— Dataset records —
= = =
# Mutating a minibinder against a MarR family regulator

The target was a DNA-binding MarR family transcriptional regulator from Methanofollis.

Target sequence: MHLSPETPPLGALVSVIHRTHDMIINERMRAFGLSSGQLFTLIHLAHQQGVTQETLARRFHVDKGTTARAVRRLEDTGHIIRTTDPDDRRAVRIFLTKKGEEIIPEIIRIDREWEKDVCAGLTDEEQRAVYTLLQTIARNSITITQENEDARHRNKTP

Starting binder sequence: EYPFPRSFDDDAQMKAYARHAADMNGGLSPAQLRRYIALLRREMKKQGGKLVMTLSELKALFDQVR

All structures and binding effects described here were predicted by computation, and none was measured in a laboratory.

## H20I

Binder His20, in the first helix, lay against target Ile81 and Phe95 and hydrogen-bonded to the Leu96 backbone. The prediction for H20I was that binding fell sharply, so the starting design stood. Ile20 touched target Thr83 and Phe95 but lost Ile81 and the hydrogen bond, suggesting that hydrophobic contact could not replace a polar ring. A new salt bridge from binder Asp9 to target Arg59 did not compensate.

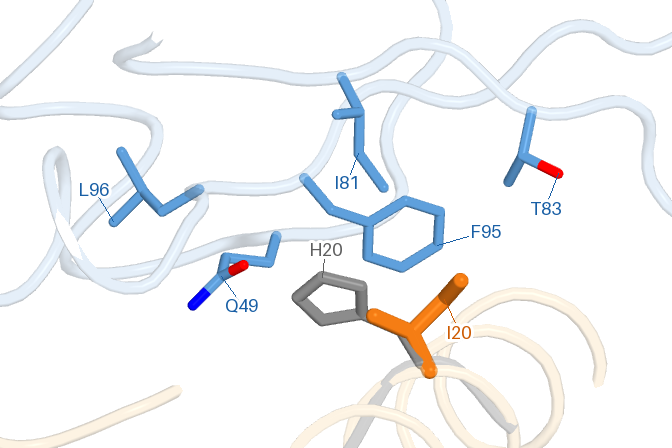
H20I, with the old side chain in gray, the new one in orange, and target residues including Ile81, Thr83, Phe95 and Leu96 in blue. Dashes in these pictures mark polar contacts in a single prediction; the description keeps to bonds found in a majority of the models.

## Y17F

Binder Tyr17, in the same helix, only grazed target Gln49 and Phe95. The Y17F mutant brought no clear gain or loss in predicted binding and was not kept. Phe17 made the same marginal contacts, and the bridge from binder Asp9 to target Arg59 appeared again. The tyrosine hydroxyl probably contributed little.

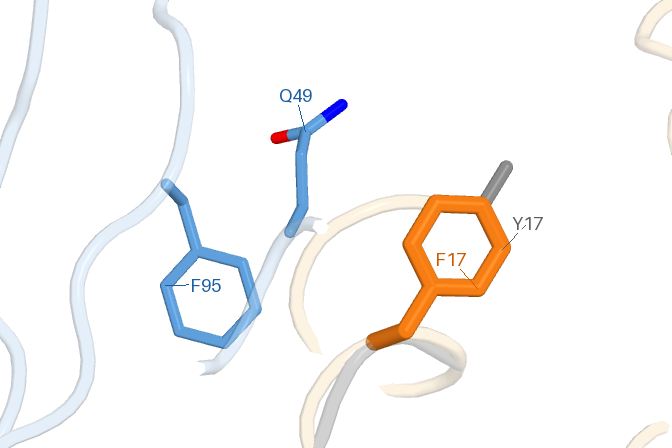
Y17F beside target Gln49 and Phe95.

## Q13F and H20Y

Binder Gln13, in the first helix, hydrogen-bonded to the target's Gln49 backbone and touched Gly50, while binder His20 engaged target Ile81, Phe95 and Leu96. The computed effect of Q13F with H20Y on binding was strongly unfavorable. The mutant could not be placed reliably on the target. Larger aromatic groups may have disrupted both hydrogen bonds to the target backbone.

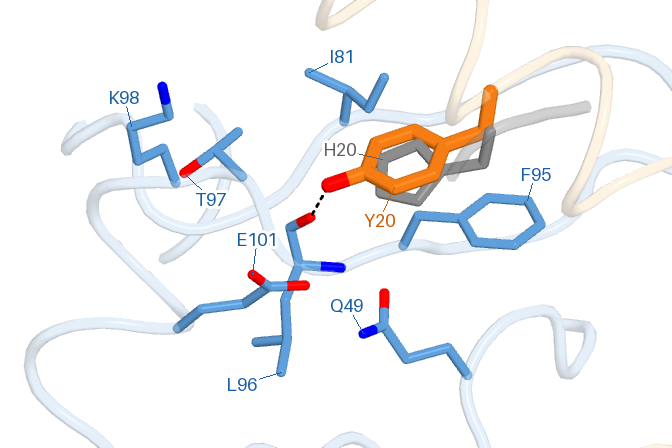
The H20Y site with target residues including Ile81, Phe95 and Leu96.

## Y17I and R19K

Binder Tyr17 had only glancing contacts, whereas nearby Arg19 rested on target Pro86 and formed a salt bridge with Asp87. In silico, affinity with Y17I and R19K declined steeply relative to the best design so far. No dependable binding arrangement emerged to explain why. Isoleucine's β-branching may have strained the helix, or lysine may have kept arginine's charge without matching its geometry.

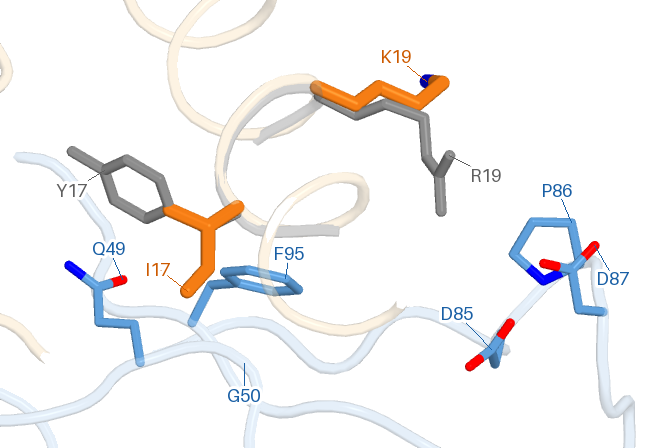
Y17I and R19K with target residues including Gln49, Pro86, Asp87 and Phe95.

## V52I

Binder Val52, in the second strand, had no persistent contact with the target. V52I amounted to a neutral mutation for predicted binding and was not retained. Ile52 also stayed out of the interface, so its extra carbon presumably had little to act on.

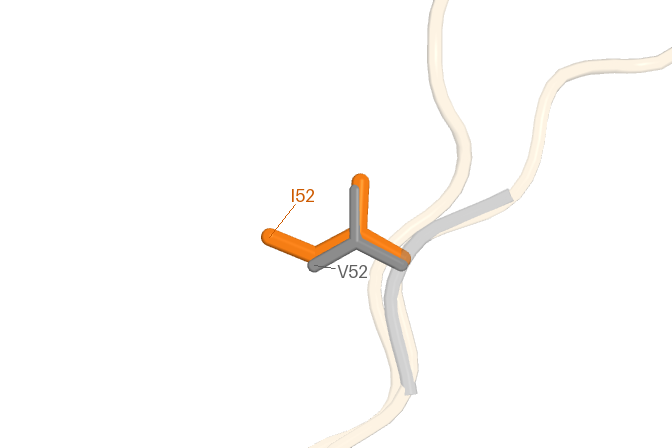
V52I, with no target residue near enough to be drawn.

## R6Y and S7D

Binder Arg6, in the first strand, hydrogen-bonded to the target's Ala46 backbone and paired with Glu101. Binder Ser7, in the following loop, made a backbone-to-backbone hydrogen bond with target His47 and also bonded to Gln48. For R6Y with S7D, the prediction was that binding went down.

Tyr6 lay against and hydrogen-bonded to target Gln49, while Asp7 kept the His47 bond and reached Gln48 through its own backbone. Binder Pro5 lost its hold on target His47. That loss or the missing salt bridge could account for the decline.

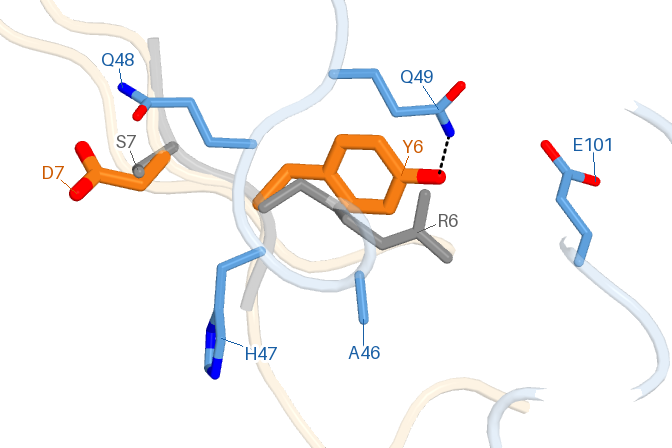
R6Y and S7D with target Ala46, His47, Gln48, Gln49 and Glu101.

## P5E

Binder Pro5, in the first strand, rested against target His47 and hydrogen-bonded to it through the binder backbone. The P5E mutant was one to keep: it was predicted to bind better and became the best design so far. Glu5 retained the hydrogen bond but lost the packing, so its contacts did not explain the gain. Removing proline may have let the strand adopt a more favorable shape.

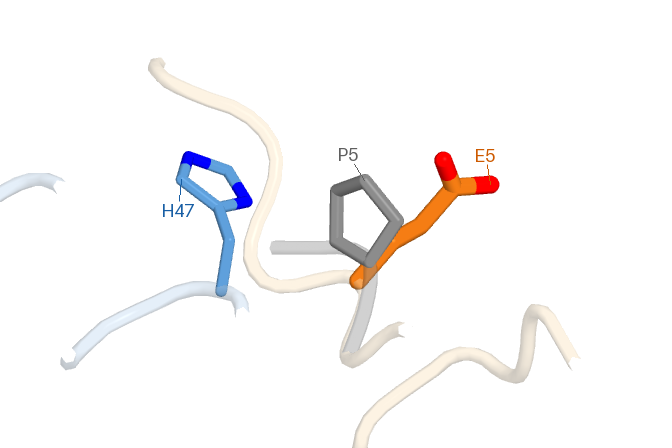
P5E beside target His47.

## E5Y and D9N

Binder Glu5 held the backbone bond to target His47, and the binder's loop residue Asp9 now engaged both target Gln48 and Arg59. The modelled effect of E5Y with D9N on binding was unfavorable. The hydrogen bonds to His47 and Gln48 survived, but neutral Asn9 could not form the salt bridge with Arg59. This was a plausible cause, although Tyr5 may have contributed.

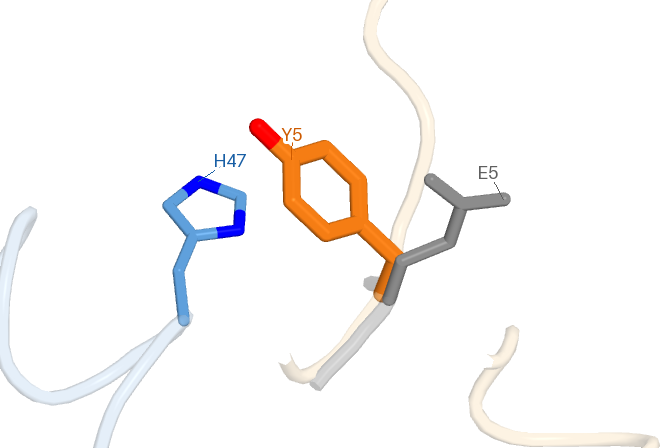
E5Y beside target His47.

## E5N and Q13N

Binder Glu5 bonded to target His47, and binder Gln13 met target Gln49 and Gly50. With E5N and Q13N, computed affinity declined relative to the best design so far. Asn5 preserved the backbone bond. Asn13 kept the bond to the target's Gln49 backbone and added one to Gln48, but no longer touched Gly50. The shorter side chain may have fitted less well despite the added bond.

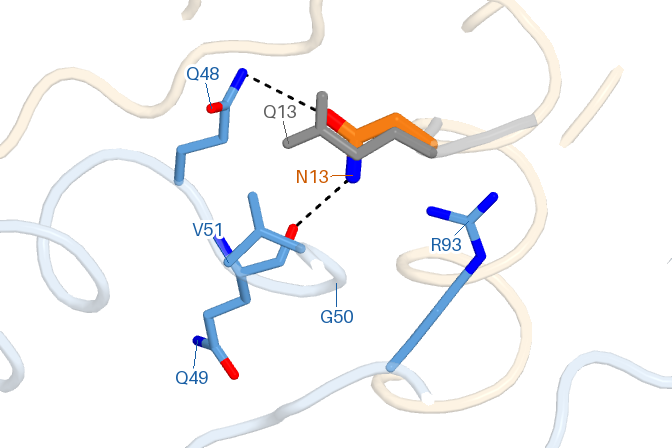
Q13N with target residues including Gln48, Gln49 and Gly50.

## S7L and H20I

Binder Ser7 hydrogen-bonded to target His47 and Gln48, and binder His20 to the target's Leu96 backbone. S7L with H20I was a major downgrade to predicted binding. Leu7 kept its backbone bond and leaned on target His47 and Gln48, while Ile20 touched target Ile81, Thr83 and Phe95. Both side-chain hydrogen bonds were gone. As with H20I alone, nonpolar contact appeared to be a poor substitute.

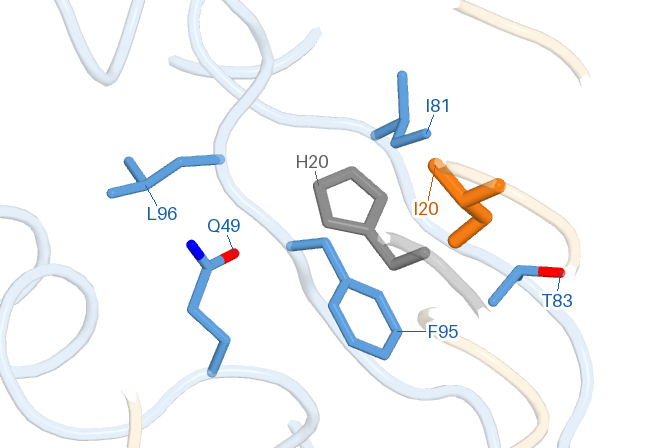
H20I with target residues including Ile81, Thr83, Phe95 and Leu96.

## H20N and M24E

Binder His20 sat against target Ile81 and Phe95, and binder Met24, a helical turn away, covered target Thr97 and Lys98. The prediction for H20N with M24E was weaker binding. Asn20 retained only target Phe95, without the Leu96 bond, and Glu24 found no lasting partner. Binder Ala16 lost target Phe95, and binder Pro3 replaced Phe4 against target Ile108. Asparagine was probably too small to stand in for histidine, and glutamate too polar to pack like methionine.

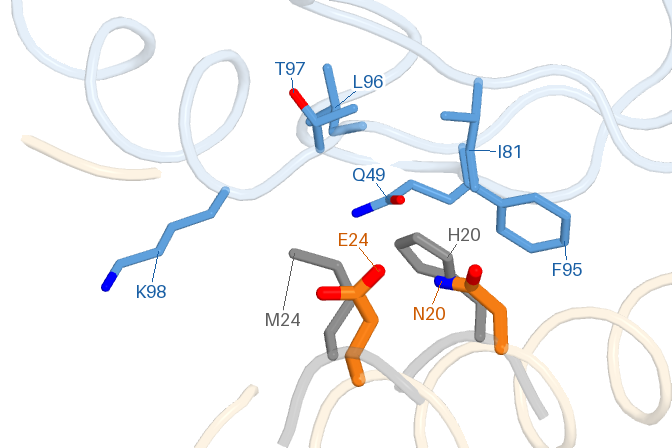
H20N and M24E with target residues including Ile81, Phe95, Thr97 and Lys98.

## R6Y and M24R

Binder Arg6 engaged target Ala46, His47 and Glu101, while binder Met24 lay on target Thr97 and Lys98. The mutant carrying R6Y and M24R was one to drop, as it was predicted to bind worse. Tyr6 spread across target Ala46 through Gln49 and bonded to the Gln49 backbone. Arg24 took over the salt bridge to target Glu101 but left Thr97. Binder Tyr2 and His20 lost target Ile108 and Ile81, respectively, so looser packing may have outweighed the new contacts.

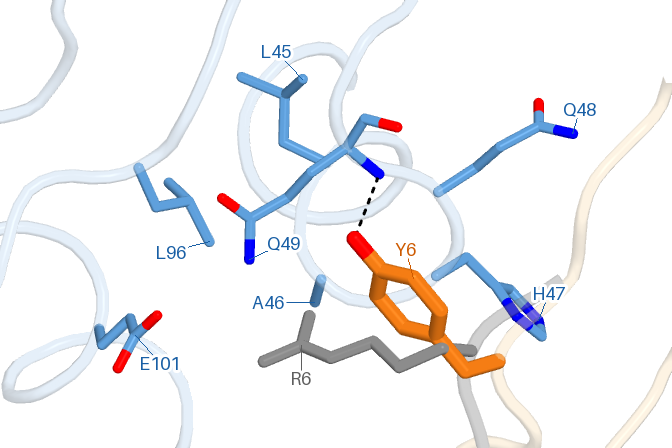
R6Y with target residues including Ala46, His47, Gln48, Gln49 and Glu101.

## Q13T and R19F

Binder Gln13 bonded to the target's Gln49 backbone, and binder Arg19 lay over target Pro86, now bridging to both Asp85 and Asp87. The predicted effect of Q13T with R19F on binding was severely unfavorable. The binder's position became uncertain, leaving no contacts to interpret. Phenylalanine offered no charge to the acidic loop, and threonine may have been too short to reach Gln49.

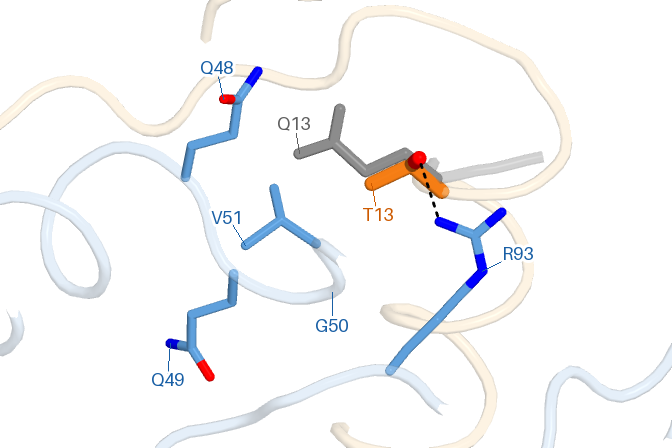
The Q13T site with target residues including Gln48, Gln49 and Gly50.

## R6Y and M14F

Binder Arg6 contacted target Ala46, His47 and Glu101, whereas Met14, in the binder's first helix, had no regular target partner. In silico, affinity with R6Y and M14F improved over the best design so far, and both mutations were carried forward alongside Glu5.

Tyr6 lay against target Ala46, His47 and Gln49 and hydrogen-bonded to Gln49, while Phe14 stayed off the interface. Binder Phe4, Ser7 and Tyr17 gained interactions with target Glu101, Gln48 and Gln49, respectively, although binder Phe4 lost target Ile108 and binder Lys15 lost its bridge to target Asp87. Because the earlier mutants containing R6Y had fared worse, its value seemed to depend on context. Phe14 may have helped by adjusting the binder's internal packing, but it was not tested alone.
= = =
— Work item —
Copy out exactly the lines above beginning with the line that contains "The H20Y site" and finishing with the line that contains "## E5Y and D9N", including both; leave the pictures out.

— Exercise result —
The H20Y site with target residues including Ile81, Phe95 and Leu96.

## Y17I and R19K

Binder Tyr17 had only glancing contacts, whereas nearby Arg19 rested on target Pro86 and formed a salt bridge with Asp87. In silico, affinity with Y17I and R19K declined steeply relative to the best design so far. No dependable binding arrangement emerged to explain why. Isoleucine's β-branching may have strained the helix, or lysine may have kept arginine's charge without matching its geometry.

Y17I and R19K with target residues including Gln49, Pro86, Asp87 and Phe95.

## V52I

Binder Val52, in the second strand, had no persistent contact with the target. V52I amounted to a neutral mutation for predicted binding and was not retained. Ile52 also stayed out of the interface, so its extra carbon presumably had little to act on.

V52I, with no target residue near enough to be drawn.

## R6Y and S7D

Binder Arg6, in the first strand, hydrogen-bonded to the target's Ala46 backbone and paired with Glu101. Binder Ser7, in the following loop, made a backbone-to-backbone hydrogen bond with target His47 and also bonded to Gln48. For R6Y with S7D, the prediction was that binding went down.

Tyr6 lay against and hydrogen-bonded to target Gln49, while Asp7 kept the His47 bond and reached Gln48 through its own backbone. Binder Pro5 lost its hold on target His47. That loss or the missing salt bridge could account for the decline.

R6Y and S7D with target Ala46, His47, Gln48, Gln49 and Glu101.

## P5E

Binder Pro5, in the first strand, rested against target His47 and hydrogen-bonded to it through the binder backbone. The P5E mutant was one to keep: it was predicted to bind better and became the best design so far. Glu5 retained the hydrogen bond but lost the packing, so its contacts did not explain the gain. Removing proline may have let the strand adopt a more favorable shape.

P5E beside target His47.

## E5Y and D9N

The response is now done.